Your goal:
The output must be the line with "The L101I swap" and every following line to the end of the material, exactly as they appear, and nothing else.

══ Data

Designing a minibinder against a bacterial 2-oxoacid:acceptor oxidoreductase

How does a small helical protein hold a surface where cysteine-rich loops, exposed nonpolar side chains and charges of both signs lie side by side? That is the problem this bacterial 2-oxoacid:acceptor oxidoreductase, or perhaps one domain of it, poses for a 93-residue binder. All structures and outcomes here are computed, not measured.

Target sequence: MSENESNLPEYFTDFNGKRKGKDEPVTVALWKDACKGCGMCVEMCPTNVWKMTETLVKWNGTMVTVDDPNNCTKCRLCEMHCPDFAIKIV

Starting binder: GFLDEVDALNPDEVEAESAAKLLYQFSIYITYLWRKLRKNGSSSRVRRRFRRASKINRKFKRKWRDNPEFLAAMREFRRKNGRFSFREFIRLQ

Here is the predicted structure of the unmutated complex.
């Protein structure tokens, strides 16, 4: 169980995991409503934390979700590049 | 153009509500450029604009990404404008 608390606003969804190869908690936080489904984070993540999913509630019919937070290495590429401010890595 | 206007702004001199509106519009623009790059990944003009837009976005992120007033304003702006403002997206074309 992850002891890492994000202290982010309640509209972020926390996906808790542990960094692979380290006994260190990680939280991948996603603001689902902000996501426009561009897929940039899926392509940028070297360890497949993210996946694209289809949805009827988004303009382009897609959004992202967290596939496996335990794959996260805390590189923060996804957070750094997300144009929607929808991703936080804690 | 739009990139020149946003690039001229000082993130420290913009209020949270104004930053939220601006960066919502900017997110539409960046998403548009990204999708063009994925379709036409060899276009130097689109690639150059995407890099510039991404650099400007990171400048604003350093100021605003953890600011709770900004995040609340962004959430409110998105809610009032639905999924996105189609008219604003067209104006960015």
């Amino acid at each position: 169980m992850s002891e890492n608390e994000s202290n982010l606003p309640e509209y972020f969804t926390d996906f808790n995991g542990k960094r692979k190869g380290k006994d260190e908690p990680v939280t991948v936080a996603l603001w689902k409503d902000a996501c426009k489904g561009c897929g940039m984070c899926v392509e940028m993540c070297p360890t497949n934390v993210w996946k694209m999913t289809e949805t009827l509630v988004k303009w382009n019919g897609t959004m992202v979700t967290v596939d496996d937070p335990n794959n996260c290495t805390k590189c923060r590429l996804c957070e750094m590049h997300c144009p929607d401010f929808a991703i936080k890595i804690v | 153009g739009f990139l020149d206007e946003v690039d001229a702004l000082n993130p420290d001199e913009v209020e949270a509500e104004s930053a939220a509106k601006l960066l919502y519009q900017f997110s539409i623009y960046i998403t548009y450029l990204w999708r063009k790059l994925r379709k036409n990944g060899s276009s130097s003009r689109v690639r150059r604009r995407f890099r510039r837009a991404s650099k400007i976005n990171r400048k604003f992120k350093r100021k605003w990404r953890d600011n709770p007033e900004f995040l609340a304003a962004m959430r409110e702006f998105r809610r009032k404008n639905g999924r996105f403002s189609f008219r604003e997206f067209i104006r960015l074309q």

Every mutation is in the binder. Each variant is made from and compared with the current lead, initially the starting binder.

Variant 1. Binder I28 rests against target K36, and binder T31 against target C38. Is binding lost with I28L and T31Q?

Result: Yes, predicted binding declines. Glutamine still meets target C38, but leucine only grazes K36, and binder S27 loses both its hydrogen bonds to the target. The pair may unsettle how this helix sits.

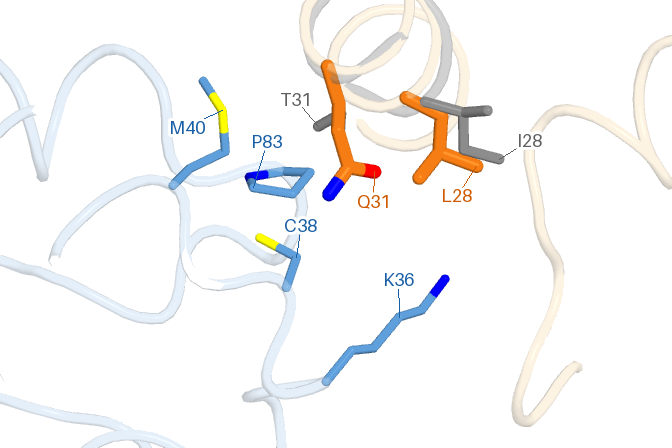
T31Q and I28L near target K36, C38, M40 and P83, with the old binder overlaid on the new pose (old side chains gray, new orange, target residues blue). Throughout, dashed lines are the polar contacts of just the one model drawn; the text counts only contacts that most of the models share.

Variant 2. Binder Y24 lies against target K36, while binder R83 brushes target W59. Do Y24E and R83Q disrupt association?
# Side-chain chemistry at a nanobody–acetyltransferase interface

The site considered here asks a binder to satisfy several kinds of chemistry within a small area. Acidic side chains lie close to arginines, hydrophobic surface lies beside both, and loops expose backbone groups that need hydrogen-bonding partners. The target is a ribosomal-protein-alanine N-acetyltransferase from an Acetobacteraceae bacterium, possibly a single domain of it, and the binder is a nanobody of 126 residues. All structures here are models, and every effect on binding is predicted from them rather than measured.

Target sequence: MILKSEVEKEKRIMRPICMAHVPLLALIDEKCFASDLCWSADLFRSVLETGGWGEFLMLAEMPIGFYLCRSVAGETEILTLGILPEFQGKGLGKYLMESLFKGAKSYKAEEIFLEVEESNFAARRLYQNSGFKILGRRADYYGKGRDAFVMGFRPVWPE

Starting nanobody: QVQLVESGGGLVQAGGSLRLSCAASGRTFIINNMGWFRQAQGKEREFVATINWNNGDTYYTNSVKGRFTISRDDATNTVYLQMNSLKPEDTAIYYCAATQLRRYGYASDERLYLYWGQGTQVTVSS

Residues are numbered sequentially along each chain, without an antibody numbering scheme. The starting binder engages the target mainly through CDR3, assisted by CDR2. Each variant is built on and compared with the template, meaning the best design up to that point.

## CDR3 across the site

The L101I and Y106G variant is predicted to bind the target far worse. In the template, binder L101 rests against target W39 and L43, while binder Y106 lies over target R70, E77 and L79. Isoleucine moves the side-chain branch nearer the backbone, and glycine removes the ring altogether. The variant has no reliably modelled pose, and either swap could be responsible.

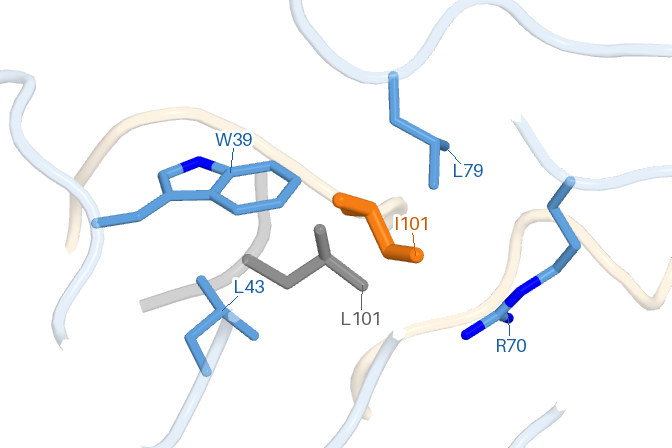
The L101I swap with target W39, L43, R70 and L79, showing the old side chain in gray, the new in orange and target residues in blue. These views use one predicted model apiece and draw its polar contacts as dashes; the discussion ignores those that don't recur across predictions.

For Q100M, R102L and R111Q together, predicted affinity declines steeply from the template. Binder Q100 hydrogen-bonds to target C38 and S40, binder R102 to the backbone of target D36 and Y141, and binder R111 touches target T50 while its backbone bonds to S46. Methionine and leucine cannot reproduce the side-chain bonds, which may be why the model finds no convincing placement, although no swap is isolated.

════

Result below:
The L101I swap with target W39, L43, R70 and L79, showing the old side chain in gray, the new in orange and target residues in blue. These views use one predicted model apiece and draw its polar contacts as dashes; the discussion ignores those that don't recur across predictions.

For Q100M, R102L and R111Q together, predicted affinity declines steeply from the template. Binder Q100 hydrogen-bonds to target C38 and S40, binder R102 to the backbone of target D36 and Y141, and binder R111 touches target T50 while its backbone bonds to S46. Methionine and leucine cannot reproduce the side-chain bonds, which may be why the model finds no convincing placement, although no swap is isolated.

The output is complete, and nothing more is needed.